Das vorliegende Buch befasst sich schwerpunktmäßig mit den Fragen der Rechnungslegung, die den handelsrechtlichen Einzelabschluss betreffen, und mit den Antworten, die in Deutschland hierfür gefunden wurden, also mit der Rechnungslegung nach dem Handelsgesetzbuch (HGB). Aufgrund der Verzahnung der Handelsbilanz mit der Steuerbilanz durch das Maßgeblichkeitsprinzip wird auch auf die deutsche Steuerbilanz eingegangen. Nicht angesprochen werden Fragen, die speziell den Konzernabschluss betreffen.
Die Ausführungen werden durch die Fragen zur Rechnungslegung unterteilt, die beantwortet werden sollen. Ziel des Buches ist, in Grundzügen anschauliche Antworten auf diese Fragen zu geben. Dabei steht die Rechnungslegung der Kapitalgesellschaften im Vordergrund. Voraussetzung für das Verständnis sind Grundkenntnisse in Buchhaltung und in den Grundlagen des Rechnungswesens.
Bei Redaktionsschluss war das geplante Bilanzrechtsreformgesetz noch nicht verabschiedet. Auf die wesentlichen – für den Einzelabschluss relevanten – im Regierungsentwurf vom April 2004 vorgesehenen Änderungen wird im Text hingewiesen.
Auch wenn für die Konzernrechnungslegung internationale Rechnungslegungsnormen immer mehr an Bedeutung gewinnen, wird die hier dargestellte Rechnungslegung nach HGB für den Einzelabschluss auf absehbare Zeit relevant bleiben. Sie bleibt damit – nach Auffassung der Autorin – die Grundlage der Ausbildung im Rechnungswesen an den Hochschulen und in der Praxis.
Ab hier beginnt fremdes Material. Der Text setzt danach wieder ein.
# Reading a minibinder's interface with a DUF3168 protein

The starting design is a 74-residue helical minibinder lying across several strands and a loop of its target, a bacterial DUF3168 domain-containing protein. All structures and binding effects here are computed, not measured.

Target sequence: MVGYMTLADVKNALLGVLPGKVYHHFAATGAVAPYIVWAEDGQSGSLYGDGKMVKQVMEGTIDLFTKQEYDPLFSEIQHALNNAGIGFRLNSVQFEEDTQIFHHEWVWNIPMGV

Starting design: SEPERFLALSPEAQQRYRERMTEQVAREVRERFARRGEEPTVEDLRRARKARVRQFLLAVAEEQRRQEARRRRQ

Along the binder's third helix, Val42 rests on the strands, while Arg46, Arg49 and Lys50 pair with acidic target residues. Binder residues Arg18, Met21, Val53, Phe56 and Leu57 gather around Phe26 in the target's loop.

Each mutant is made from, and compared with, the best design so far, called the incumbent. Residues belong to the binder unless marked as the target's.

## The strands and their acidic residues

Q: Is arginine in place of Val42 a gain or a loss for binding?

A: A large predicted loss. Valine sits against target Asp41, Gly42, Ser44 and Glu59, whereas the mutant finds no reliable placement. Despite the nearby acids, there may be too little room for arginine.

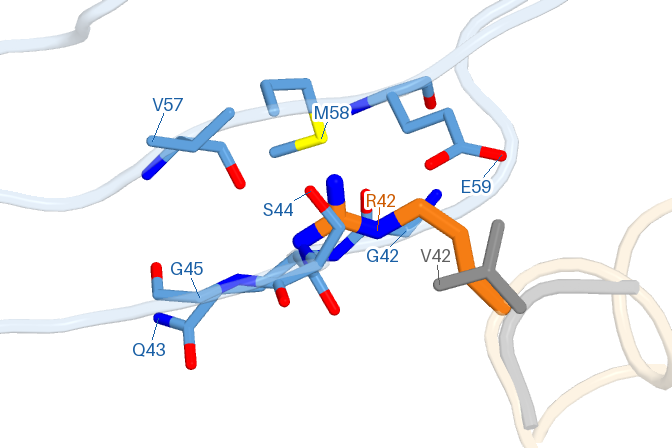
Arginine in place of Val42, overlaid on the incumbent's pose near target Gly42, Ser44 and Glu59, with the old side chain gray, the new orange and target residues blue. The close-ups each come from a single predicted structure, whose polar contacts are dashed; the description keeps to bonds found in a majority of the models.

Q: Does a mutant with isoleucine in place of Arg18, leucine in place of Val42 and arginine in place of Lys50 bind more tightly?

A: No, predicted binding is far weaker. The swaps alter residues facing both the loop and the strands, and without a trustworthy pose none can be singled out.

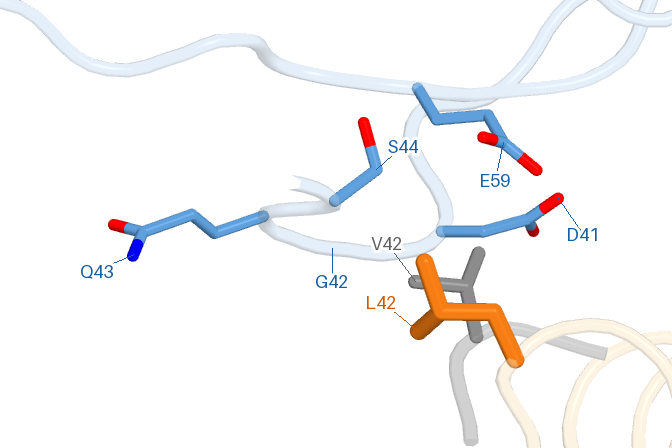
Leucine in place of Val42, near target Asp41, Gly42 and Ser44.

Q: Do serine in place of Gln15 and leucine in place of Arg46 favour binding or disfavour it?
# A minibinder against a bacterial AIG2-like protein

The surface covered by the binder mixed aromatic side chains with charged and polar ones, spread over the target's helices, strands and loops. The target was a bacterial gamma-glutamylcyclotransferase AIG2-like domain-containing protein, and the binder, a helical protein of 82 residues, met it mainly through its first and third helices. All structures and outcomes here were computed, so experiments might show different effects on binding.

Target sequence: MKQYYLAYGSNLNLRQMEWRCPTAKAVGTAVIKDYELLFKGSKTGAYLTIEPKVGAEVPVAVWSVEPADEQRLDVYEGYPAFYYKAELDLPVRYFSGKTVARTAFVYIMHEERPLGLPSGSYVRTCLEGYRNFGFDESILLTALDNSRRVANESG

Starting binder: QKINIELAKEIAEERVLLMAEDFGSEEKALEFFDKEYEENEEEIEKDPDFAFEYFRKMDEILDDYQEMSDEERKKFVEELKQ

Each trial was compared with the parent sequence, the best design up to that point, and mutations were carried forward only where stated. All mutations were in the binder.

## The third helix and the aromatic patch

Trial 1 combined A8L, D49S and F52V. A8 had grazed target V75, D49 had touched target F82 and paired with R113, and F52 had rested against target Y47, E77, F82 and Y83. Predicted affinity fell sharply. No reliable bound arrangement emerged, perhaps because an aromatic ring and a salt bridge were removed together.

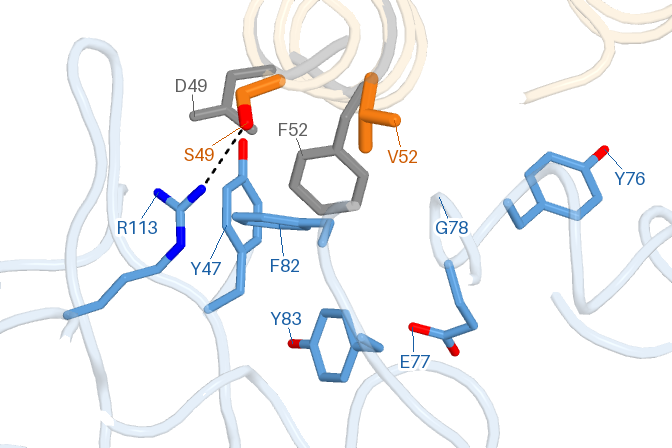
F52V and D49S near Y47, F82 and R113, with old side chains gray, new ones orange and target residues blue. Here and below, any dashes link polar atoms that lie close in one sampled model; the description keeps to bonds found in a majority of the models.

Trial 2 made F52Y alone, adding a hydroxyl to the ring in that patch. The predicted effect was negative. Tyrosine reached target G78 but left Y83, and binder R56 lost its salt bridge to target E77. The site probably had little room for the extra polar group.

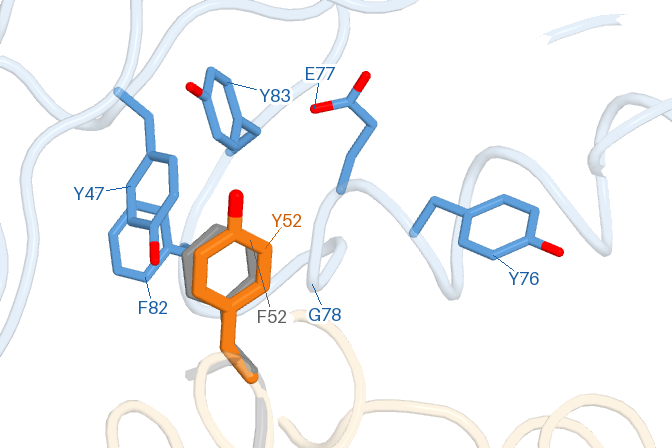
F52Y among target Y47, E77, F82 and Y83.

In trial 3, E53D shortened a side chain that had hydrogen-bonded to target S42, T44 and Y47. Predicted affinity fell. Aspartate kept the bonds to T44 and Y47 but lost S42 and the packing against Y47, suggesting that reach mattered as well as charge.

Frau Simone Schroeter und Herr Dominic Siegert leisteten wertvolle Unterstützung bei der DV-technischen Umsetzung der Abbildungen. Herr Siegert hat darüber hinaus das Manuskript auf Mängel aus der Sicht eines Studierenden überprüft. Beiden danke ich für ihre Hilfe. Herr WP/StB/CPA Christoph Sieglen hat das Manuskript trotz starker beruflicher Belastung durchgesehen und mir wertvolle Hinweise gegeben. Auch ihm gilt mein herzlicher Dank. Mein schärfster Kritiker war wieder einmal Herr Dr. Michael Währisch, dem ich für seine engagierte Durchsicht des Manuskripts, seine stete Diskussionsbereitschaft und zahlreiche konstruktive Vorschläge sehr danke.